Without resorting to sanctimonious declarations, the book conveys the drawbacks of solely relying on short-term profit-driven models. It opens with Stein’s introduction, which features a discourse on the nature of time and its relationship to climate change. Critiquing the Western world’s conception of time as a linearly flowing entity wherein growth is equated with linear accumulation, progress and acceleration, Stein proposes the need to adopt a more cyclical and interconnected understanding of time to respond to the extant issues of climate crisis.
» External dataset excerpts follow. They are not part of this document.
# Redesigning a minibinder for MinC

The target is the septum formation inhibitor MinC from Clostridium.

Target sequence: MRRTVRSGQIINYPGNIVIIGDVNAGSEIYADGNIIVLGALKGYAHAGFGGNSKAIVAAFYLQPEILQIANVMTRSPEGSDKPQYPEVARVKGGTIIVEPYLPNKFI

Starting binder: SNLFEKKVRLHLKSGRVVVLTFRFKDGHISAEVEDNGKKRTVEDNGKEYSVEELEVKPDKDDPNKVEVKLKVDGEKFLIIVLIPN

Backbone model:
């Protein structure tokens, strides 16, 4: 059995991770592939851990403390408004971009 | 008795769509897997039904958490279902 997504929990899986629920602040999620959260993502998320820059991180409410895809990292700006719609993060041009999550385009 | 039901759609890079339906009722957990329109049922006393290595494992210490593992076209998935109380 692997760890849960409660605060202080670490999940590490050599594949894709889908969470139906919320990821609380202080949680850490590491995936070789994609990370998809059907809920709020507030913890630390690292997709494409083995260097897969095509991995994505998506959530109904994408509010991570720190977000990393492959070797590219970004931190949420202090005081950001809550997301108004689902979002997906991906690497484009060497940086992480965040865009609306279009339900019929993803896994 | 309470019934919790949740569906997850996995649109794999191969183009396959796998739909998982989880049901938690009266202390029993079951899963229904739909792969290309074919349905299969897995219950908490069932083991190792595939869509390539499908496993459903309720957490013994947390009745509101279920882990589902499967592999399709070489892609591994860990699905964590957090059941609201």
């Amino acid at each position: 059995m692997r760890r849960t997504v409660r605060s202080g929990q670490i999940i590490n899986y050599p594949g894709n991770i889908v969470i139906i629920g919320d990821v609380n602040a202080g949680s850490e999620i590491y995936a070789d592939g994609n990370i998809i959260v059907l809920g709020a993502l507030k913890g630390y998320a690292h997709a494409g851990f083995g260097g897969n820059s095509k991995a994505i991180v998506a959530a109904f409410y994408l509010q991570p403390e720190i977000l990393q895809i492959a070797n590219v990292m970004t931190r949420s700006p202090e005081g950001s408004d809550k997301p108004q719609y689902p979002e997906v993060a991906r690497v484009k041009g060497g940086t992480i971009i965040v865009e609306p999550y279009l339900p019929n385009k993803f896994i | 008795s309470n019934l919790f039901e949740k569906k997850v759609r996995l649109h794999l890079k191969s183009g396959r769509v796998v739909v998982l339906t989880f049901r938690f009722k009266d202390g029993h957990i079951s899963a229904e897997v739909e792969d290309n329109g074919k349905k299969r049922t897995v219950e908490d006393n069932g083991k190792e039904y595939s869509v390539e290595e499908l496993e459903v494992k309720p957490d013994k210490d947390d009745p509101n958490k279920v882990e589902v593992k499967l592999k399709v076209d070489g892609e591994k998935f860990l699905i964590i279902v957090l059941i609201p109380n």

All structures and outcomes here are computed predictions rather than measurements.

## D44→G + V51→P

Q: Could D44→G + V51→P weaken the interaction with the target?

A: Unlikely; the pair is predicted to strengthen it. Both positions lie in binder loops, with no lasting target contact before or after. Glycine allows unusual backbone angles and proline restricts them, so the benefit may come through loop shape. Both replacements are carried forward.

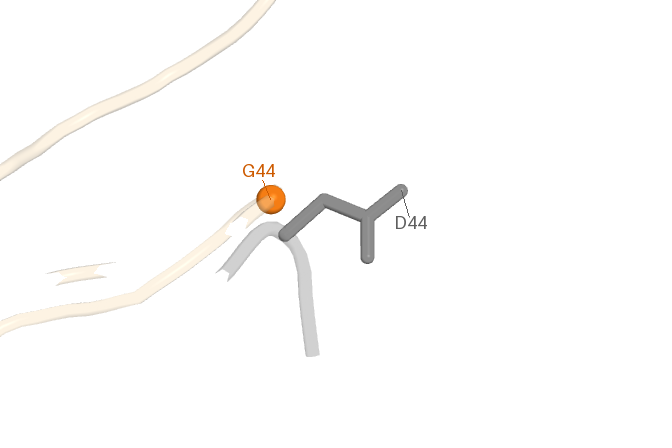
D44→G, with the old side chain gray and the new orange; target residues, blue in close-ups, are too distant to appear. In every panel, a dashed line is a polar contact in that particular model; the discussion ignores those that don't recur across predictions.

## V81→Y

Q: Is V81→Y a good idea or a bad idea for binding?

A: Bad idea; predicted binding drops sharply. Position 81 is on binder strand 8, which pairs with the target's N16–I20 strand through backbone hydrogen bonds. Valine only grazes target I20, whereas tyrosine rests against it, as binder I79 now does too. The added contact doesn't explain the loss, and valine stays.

"Our kneejerk reaction to change is to hold on to and safeguard what we have – stasis, border control and further fortification,” Stein remarks within the introductory essay in the book, exposing the ramifications of viewing time as linear and hence, an entity available in deficit. “Yet we are inherently inseparable from time, our histories, each other and our planet,” she further asserts, premising the need to develop a non-linear understanding of time and “embracing a more adaptive relationship to uncertainty because it holds the promise of igniting positive change in ourselves, our communities and our environments”. Concurrently, Stein also discusses the need to drive diversity and adaptation within the architectural realm as well as create societies where the historical remnants and repercussions of colonialism, social injustice and the extraction of labour, material and energy are addressed. Finally, the chapter argues that architecture must shift from short-term profit-driven models to long-term, ecologically responsible approaches.
Within the book are listed several key moments from history wherein environmental issues were addressed. Some of these include the public awareness raised about the impact of industrial pollution on air quality in the winter of 1952 during the Great London Smog; the 1957 trial against DDT spraying in Long Island; the documentation of the harmful effects of mankind’s war on insects in American marine biologist Rachel Carson’s book Silent Spring (1962); the development of the Gaia hypothesis which posits that the Earth and all its ecosystems are one giant entity or organism; Douglas Trumbull’s environmental post-apocalyptic science fiction film Silent Running (1972); the Chernobyl disaster; the 1988 Ocean Dumping Ban Act; the anti-globalisation movement that unfolded at the turn of the century; a theoretical proposition of the Planetary Boundaries by Swedish scientist and educator Johan Rockström in 2009; and the introduction of the Doughnut Economy by British economist Kate Raworth in 2012.
Recurrent environmental calamities have also led to the initiation of various organisations and events. These include the initiation of Earth Day in 1970; the founding of global environmental organisation Greenpeace, which uses direct action, advocacy, research and ecotage to raise awareness and promote solutions for environmental issues; the 1972 ‘Only One Earth’ United Nations Conference on the Human Environment; the first World Climate Conference in 1979; the Earth Summit in 1992; the ratification of the Kyoto Protocol in 1997; the establishment of Earth First!, a radical network of autonomous groups, promising ‘no compromise in defence of Mother Earth’; the Paris Agreement with 196 parties at COP21; and the adoption of the 2030 Agenda for Sustainable Development and 17 accompanying Sustainable Development Goals (SDGs) by all 193 member states of the United Nations in 2015.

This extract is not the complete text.